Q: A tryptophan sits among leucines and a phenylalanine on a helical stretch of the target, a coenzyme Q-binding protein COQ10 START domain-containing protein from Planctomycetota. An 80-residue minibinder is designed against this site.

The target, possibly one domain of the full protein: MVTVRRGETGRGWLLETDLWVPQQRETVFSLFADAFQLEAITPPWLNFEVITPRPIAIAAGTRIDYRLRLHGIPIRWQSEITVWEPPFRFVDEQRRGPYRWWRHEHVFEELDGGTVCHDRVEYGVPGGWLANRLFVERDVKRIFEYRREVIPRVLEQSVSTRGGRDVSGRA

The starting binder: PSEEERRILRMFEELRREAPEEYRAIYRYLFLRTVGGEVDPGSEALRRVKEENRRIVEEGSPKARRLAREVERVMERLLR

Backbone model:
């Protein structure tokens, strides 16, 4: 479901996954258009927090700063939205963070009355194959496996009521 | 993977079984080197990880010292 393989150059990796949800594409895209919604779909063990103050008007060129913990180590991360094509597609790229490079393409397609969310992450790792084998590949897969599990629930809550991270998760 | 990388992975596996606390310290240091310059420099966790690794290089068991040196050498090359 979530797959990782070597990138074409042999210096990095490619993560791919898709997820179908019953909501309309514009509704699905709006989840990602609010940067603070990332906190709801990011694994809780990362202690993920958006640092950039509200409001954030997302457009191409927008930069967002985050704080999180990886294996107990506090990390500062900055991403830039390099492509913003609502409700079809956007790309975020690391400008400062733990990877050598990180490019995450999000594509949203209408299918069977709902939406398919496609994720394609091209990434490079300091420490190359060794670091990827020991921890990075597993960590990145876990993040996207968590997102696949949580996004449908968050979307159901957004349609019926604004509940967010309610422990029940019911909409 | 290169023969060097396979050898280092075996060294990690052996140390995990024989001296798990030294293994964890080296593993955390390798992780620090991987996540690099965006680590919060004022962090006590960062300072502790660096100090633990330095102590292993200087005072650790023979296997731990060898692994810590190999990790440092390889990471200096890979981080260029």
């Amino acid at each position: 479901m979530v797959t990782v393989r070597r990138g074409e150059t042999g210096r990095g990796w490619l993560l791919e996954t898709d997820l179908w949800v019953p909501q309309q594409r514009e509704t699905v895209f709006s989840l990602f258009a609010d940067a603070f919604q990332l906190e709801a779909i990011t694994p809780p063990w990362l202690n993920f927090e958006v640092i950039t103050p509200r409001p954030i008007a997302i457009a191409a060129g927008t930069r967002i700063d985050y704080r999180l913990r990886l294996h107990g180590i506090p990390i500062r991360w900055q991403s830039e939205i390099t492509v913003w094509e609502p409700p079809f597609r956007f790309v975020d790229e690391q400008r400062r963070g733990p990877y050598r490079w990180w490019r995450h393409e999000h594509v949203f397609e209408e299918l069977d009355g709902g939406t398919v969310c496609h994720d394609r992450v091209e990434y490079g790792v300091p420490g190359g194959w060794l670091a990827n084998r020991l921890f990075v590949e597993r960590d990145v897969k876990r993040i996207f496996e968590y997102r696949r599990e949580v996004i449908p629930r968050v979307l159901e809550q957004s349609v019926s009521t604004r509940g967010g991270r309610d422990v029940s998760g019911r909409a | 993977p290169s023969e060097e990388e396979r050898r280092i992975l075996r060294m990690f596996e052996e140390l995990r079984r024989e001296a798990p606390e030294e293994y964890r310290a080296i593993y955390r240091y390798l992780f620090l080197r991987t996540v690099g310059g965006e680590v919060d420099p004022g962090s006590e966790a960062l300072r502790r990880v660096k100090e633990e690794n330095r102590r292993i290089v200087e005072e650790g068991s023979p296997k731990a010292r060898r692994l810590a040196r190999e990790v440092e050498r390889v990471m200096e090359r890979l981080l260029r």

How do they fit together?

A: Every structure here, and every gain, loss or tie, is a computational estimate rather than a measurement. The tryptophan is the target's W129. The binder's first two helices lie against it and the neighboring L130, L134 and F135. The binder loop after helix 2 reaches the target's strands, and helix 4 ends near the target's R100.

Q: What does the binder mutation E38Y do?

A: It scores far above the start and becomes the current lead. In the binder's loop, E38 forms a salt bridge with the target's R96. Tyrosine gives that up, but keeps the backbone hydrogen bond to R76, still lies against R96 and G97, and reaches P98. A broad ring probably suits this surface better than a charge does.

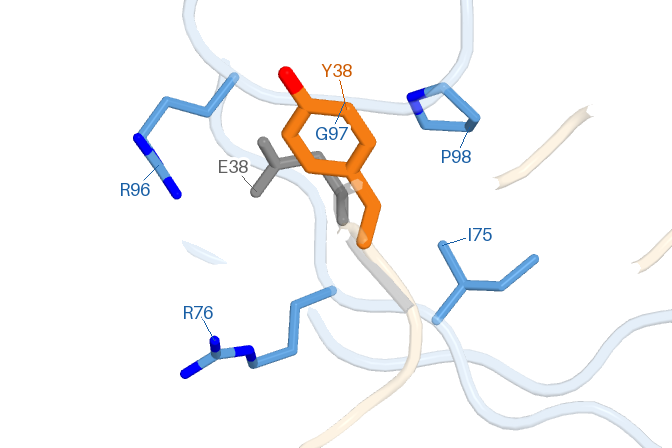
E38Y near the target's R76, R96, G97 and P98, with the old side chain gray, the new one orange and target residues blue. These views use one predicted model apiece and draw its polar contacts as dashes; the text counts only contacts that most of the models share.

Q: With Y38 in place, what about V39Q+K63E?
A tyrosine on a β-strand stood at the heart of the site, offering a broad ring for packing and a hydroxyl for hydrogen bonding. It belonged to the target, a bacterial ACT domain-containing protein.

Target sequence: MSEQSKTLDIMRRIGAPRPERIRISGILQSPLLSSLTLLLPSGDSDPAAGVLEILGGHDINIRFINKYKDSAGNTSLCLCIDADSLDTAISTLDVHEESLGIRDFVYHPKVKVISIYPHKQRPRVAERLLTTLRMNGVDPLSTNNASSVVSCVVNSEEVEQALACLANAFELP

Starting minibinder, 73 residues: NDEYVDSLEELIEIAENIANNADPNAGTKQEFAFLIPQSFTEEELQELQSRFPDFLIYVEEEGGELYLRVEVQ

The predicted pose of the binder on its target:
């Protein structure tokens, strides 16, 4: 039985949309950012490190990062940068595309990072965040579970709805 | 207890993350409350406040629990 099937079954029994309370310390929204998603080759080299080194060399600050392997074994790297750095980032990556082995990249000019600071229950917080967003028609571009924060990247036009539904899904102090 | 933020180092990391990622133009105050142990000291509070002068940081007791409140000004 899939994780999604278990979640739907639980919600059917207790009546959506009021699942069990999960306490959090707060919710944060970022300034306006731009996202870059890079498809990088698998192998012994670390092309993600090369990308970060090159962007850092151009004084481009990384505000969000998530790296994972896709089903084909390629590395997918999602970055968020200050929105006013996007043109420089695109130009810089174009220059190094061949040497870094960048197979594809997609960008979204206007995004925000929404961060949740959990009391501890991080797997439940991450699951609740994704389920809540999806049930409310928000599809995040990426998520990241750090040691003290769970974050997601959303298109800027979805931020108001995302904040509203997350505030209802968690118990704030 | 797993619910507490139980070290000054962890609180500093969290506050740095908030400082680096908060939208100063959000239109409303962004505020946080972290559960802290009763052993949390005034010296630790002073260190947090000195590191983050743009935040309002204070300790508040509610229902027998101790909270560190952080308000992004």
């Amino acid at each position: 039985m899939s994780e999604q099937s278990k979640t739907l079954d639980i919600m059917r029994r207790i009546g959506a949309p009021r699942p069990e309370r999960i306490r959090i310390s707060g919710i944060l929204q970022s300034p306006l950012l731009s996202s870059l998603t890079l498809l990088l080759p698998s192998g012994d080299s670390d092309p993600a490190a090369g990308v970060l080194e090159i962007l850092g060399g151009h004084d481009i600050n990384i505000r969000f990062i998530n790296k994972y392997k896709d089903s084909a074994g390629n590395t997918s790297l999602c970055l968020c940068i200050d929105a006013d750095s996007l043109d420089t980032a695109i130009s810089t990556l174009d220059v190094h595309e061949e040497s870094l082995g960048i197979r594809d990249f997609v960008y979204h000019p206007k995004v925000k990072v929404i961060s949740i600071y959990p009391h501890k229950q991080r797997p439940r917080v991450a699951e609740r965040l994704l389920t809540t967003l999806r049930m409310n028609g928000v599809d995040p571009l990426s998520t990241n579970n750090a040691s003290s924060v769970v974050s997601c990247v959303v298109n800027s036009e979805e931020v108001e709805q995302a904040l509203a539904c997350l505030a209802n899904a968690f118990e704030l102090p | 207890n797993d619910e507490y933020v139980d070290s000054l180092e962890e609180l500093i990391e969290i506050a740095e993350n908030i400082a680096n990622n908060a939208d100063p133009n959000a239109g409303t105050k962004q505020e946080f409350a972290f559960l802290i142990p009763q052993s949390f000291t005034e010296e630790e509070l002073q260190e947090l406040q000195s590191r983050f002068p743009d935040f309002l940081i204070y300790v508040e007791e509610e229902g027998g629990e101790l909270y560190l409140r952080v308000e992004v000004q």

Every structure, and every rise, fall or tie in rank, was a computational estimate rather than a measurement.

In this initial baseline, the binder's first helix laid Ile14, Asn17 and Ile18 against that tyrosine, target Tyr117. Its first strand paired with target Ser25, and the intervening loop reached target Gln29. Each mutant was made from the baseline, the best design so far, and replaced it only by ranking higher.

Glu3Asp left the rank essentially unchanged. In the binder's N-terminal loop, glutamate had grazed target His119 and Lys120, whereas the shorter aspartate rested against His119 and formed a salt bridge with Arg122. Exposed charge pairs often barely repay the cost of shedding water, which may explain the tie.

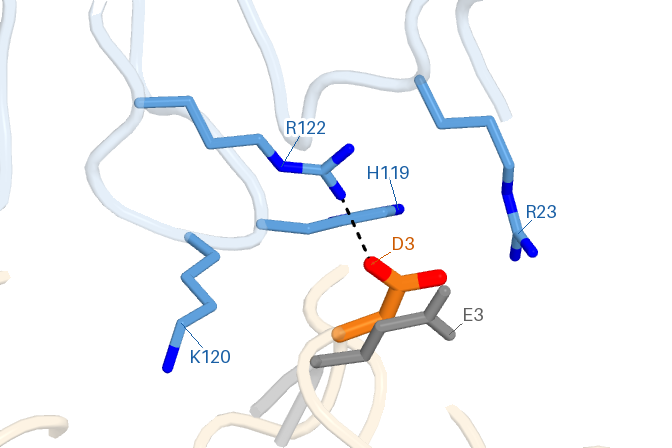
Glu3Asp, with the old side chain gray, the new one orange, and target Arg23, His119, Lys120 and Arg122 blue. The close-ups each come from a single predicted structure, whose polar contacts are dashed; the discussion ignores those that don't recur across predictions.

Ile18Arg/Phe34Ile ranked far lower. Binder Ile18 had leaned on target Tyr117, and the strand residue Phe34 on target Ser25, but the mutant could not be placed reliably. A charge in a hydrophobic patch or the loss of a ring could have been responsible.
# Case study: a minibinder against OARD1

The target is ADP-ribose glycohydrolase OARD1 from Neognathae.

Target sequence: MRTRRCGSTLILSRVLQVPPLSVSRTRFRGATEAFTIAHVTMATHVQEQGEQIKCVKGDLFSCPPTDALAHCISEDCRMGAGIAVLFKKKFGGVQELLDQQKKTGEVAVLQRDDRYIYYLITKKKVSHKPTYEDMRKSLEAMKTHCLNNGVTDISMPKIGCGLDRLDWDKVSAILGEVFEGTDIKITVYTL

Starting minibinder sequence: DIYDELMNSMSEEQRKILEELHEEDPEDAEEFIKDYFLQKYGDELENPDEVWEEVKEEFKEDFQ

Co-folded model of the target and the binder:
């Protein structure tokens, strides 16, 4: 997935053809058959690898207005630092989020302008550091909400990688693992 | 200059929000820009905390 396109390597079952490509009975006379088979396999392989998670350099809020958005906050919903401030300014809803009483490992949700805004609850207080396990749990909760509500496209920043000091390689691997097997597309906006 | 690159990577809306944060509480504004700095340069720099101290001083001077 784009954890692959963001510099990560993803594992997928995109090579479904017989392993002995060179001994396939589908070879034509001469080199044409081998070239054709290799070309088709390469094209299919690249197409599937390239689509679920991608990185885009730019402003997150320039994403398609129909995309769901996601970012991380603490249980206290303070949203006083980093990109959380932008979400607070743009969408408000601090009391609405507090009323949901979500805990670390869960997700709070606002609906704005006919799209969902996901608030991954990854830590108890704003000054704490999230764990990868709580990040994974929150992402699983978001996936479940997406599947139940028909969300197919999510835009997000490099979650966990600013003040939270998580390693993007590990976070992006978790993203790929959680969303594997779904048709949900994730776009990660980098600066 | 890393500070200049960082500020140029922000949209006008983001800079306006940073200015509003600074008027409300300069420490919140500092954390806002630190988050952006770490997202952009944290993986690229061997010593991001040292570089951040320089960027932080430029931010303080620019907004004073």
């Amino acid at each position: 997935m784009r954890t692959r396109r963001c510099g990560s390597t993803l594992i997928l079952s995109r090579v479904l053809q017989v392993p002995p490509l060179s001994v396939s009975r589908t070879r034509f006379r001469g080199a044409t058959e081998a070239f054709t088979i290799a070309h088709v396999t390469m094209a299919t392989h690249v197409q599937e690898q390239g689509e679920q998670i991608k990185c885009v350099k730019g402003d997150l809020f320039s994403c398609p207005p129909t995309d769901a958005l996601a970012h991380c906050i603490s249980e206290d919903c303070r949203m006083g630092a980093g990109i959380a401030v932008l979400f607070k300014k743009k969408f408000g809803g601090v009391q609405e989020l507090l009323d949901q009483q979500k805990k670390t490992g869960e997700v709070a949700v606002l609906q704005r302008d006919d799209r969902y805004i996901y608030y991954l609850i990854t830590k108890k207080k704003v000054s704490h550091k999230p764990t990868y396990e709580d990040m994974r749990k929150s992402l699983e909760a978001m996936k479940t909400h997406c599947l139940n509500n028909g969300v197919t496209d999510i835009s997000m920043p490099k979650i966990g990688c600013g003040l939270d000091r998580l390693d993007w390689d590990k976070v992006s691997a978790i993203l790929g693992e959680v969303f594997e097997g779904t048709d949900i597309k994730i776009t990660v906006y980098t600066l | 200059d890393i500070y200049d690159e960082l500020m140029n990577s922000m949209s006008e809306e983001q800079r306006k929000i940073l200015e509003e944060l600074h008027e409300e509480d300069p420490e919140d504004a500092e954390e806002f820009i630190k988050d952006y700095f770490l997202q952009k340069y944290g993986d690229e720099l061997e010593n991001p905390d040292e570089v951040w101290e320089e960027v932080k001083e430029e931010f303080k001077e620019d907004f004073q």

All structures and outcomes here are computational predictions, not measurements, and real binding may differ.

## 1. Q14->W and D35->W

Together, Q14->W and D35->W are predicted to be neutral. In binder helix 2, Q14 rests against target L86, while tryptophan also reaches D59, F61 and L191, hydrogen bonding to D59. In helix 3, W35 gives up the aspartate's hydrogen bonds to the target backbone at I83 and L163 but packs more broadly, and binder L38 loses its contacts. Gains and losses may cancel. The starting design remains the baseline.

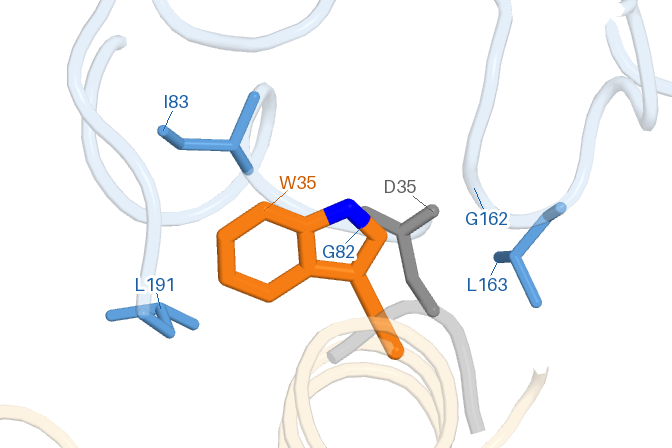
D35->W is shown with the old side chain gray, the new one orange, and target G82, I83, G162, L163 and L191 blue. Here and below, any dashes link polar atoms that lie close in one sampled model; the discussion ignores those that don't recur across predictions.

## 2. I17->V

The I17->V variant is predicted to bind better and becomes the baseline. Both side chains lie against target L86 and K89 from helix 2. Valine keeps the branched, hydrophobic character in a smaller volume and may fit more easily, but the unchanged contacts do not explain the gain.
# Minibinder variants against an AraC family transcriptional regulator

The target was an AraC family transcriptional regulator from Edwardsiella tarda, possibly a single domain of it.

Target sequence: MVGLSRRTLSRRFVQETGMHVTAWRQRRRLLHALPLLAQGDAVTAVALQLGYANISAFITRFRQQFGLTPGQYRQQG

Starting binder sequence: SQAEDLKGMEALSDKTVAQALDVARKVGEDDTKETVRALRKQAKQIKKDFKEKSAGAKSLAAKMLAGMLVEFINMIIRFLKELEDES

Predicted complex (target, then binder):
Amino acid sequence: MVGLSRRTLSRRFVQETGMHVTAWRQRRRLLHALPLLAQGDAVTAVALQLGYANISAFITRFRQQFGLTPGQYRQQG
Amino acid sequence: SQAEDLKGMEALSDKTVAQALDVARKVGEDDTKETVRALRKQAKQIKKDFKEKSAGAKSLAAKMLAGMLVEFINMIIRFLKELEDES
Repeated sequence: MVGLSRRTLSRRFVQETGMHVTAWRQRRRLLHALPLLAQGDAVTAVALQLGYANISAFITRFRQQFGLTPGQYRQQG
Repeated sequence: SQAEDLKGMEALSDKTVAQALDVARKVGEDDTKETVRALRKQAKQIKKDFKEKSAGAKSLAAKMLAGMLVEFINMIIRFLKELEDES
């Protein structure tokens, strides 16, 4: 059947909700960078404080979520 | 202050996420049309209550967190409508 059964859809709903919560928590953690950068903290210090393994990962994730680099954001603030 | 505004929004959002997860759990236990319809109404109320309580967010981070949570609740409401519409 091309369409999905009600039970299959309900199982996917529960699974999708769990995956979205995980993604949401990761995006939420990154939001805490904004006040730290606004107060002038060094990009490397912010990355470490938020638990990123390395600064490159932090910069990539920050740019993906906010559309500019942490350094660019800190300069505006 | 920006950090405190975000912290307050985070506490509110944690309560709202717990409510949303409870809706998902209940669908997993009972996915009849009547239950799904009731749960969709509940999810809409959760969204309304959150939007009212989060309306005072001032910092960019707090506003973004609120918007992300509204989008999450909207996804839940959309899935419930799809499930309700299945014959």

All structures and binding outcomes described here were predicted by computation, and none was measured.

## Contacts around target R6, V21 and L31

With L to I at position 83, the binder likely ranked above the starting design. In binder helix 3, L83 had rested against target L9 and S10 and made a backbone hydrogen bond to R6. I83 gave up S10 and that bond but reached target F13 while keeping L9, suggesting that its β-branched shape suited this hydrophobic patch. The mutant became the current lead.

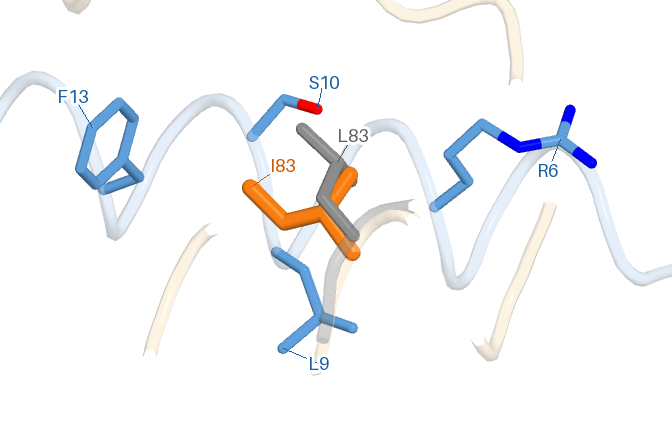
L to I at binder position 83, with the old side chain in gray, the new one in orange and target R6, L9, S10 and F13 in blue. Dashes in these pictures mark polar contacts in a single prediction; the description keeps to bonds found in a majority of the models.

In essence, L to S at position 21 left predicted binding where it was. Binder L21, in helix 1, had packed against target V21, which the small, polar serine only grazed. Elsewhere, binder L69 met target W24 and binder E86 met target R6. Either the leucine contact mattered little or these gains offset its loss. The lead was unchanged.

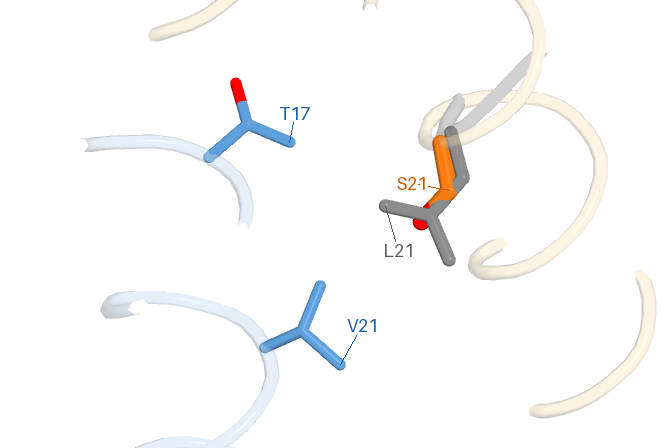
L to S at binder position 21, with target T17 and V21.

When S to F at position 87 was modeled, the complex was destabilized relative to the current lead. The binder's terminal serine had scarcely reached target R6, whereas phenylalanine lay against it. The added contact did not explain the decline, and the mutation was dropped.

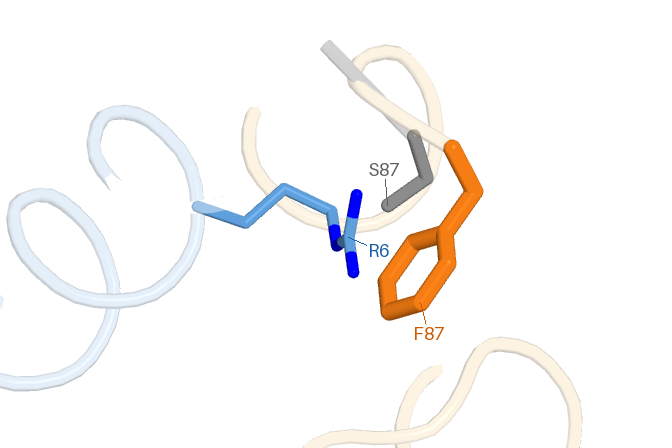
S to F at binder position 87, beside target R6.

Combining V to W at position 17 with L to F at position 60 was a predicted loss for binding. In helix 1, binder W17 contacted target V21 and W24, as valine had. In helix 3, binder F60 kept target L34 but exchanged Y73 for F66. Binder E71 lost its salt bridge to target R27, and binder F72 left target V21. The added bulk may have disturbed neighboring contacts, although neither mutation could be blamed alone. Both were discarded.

Directions
Show the lines of the records that include the string "MVGLSRRTLSRRFVQETGMHVTAWRQRRRLLHALPLLAQGDAVTAVALQLGYANISAFITRFRQQFGLTPGQYRQQG".

Written solution
Target sequence: MVGLSRRTLSRRFVQETGMHVTAWRQRRRLLHALPLLAQGDAVTAVALQLGYANISAFITRFRQQFGLTPGQYRQQG
Amino acid sequence: MVGLSRRTLSRRFVQETGMHVTAWRQRRRLLHALPLLAQGDAVTAVALQLGYANISAFITRFRQQFGLTPGQYRQQG
Repeated sequence: MVGLSRRTLSRRFVQETGMHVTAWRQRRRLLHALPLLAQGDAVTAVALQLGYANISAFITRFRQQFGLTPGQYRQQG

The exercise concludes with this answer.